The protests, the blockades and the continuing outrage on the streets this week are about a verdict, an epidemic of state-sanctioned slayings of young black men. And they are about race and everyday forms of dehumanization. They are about the fact that people are criminalized all day, every day for the color of their skin, and because of this, their lives are deemed to have no value. It is systemic, and it is deeply personal. It is about Oscar, and Trayvon, and stand your ground laws, and it is also about the fact that my black and brown ex-boyfriend was pulled over 22 times in a nine-month period, and was issued only one citation in that time; that he was asked what he was doing in a certain neighborhood, and when he replied that he was going shopping, he was ordered to pull out his wallet and prove that he had money to shop there. It is for the fact that at times I have had to use my Asian-American model-minority privilege to help get friends with more stigmatized skin hues out of unjustified searches and racially charged confrontations, but my own skin is still dark enough that when I’ve worn the wrong clothing in the wrong place, I too have been followed through a store. It is for the fact that my mother still chastises me for being out in the sun and letting my skin “get so dark.” It is for the fact that at the Occupy Cal demonstrations in 2011, as we linked arms in peaceful protest, my white friend was arrested and asked by a police officer if she was all right, and in the next heartbeat five other officers singled out my other friend, a young black student, for doing the exact same thing we were doing and mercilessly beat him.
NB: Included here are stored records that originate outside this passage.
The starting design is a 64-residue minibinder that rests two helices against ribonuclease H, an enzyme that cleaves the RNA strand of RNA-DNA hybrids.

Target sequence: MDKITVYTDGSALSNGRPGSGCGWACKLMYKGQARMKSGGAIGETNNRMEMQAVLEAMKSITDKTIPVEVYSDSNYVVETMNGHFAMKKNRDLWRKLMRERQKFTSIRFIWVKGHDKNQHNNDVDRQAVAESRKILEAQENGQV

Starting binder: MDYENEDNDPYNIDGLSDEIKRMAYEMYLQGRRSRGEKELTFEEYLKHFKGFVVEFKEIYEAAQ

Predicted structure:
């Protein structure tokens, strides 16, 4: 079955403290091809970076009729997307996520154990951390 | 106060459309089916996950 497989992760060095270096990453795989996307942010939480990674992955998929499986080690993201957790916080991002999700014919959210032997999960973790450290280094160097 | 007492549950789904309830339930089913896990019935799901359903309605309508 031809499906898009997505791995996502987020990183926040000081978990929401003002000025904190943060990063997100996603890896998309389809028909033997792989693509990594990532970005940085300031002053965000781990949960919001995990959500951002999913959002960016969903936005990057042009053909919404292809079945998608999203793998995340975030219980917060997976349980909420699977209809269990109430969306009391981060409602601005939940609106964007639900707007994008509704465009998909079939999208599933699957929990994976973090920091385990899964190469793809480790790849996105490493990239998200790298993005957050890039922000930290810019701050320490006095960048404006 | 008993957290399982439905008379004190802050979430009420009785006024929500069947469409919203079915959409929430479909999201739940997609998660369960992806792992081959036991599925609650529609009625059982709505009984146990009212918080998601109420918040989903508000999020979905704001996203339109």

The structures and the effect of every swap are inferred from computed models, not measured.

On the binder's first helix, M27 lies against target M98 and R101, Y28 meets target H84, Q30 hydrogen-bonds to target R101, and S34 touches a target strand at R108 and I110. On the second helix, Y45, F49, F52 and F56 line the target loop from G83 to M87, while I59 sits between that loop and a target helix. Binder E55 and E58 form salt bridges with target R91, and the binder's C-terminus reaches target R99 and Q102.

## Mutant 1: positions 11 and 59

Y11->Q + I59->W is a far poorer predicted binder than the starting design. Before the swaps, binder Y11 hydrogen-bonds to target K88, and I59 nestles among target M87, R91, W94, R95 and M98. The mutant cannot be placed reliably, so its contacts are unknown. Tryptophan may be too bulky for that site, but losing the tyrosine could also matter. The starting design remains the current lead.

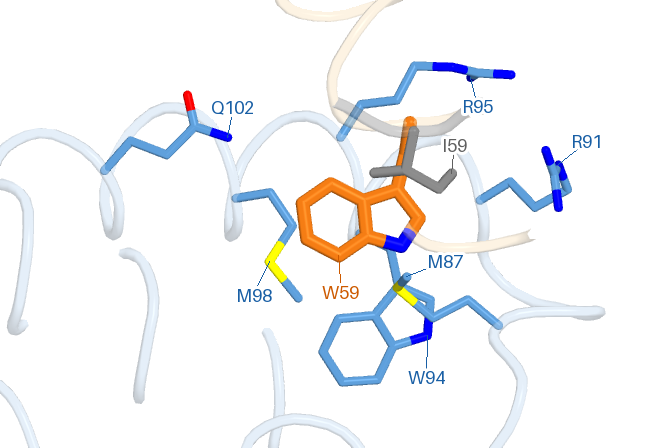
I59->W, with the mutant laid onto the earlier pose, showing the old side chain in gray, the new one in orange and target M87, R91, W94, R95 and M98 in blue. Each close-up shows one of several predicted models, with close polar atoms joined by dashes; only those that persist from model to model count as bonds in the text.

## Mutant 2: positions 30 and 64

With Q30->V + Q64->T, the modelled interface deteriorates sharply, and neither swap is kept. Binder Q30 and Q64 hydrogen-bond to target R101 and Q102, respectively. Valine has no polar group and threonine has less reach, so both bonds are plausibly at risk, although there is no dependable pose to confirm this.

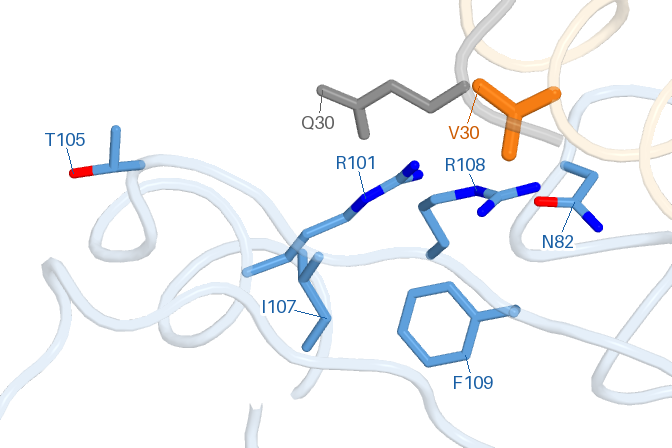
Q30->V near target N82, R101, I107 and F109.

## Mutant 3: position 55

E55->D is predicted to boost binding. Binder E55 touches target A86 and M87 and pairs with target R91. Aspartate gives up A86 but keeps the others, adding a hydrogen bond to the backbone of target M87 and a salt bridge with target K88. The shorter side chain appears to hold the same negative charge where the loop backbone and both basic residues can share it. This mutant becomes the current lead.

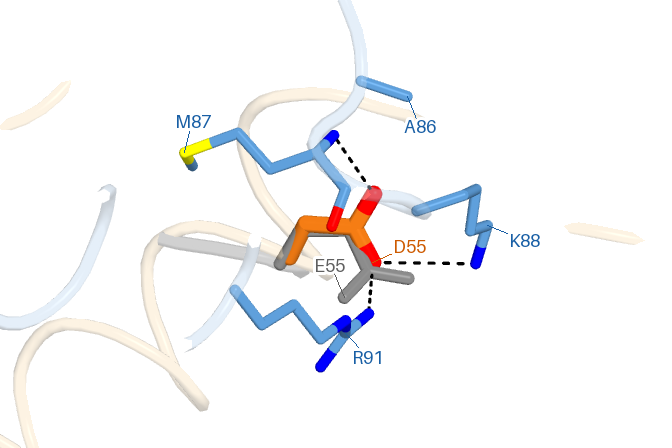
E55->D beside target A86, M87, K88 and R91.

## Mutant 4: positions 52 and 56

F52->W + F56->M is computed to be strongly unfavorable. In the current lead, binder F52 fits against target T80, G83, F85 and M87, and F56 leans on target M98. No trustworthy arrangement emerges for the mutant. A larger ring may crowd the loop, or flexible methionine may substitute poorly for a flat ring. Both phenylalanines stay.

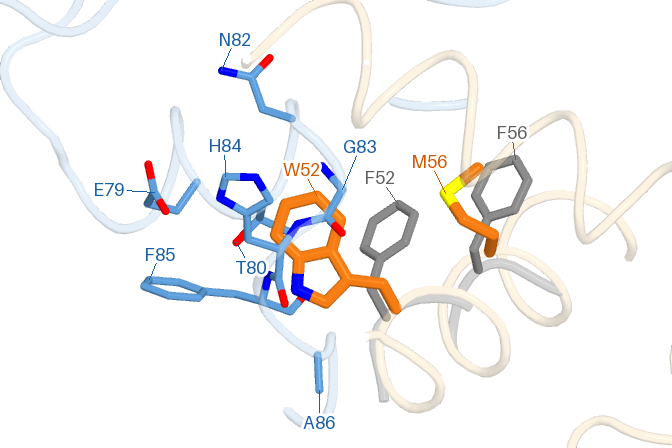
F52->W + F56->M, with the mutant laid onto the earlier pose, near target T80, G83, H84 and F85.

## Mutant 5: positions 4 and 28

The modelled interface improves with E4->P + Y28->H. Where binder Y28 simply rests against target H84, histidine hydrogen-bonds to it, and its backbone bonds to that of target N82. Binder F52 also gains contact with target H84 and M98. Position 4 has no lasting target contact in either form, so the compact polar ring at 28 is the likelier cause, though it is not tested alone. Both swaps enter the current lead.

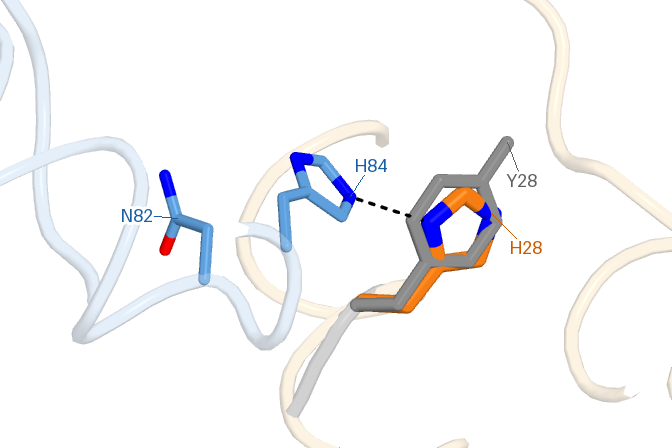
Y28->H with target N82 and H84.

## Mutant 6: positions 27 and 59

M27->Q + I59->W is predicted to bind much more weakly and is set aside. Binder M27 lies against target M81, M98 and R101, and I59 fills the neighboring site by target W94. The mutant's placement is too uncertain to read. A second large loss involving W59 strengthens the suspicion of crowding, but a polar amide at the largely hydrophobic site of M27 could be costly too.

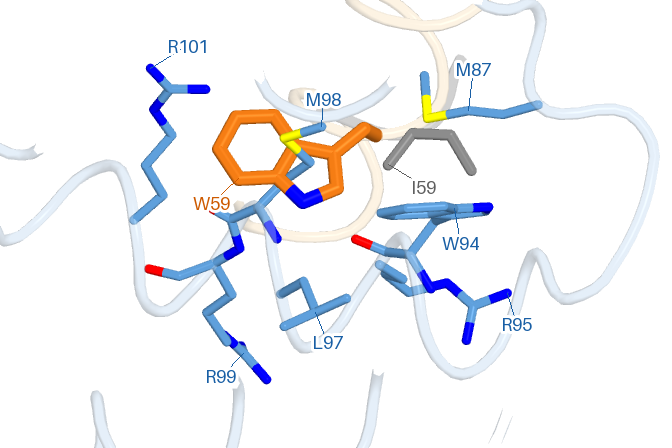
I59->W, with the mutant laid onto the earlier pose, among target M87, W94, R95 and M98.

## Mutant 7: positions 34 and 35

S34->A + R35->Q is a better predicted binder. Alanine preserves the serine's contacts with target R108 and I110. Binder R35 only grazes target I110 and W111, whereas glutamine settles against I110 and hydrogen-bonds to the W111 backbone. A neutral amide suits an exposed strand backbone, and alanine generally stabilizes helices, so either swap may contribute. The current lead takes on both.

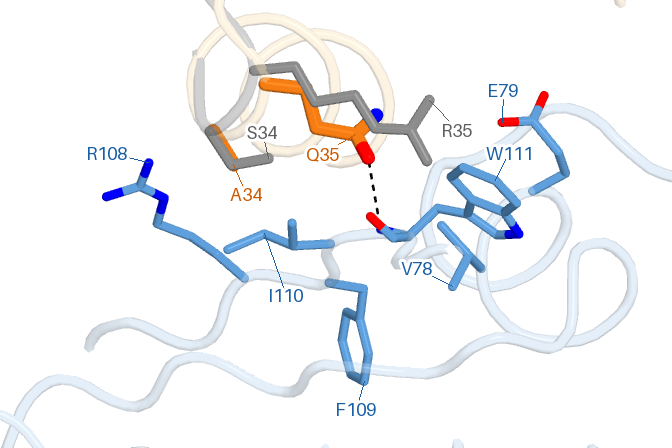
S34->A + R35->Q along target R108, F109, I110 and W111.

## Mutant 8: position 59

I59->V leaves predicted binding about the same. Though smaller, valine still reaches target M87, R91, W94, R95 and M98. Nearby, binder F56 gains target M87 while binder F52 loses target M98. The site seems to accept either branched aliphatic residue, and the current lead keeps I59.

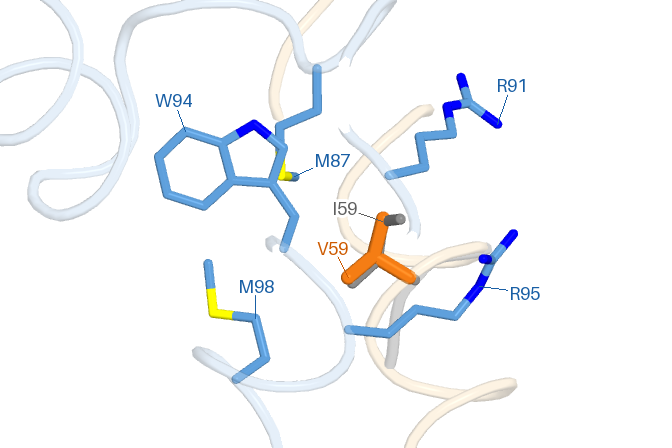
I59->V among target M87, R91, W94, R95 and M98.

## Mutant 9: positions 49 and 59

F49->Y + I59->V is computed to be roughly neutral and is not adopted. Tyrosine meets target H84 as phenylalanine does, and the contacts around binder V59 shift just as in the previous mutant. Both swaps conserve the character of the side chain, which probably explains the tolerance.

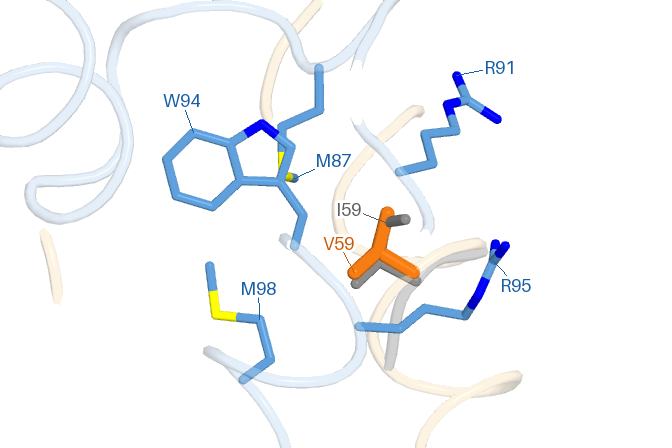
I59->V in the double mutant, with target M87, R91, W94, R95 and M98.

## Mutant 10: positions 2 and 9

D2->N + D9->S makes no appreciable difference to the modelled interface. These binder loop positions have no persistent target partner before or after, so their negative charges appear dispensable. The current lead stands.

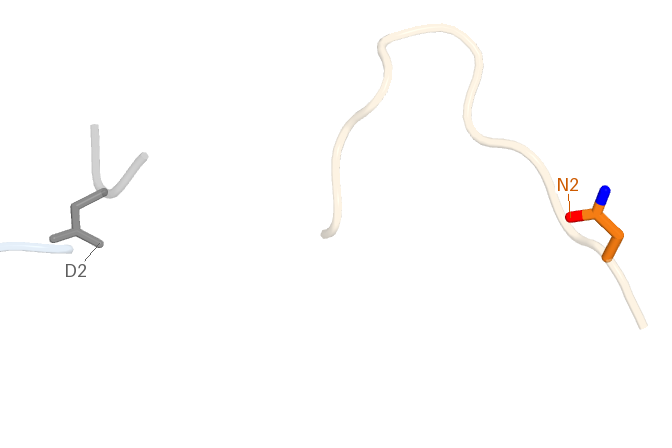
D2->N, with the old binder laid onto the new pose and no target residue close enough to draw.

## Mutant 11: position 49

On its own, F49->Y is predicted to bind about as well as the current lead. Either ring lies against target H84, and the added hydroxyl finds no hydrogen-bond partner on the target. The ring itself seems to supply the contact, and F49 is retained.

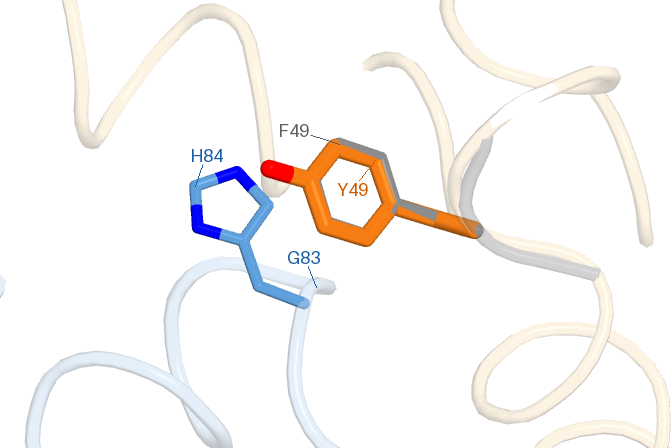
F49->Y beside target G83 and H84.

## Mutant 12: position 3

It is for the fact that just this week I went to a cafe with a black friend in a progressive, predominantly white neighborhood in Los Angeles and made the mistake of not dressing like we had money. As the only dark-skinned people in the place, we were mad-dogged by white bikers at the entrance, while everyone else looked at us and consciously or unconsciously sat up just a little straighter, just a little more alert.

These, and many other moments, are the “little things” that made the killing of Trayvon Martin, and that of innumerable young men like him, both possible and defensible in a court of law. These are among the daily corrosions through which the micro-degradations of racism and white supremacy eat away at all our lives.

And still, I am not Trayvon; I am not black. Though I see it all around me, and experience it tangentially, Trayvon’s reality, and that of his family and community, is not a reality I must contend with every day. I have the privilege of removing myself from it if and when I choose. I have the privilege of being able to look at it as an academic issue and not one of everyday life and death.

President Obama, you ask for “calm reflection” in the wake of a verdict that legitimizes the ending of a life for the way a person looks, for a verdict that confirms what for centuries has been reinforced in so many ways: that a person with dark skin, especially those coded as “black,” can and should be treated as less than human. “Calm reflection” in the face of a reality like this is something you can ask for only in the space of those who are privileged enough to reflect calmly. I can write this letter calmly only because right now I am sitting in a nice house, in a peaceful place, days and miles removed from the anger in the streets. Don’t ask for calm reflection from those who are not allowed that space. Demand justice, by any means necessary. That is the very least you can do.

Meleiza Figueroa is a political activist and Ph.D. student in geography at UC Berkeley. She was formerly a producer at KPFK Pacifica Radio and lead researcher on the film “Wal-Mart: The High Cost of Low Price.”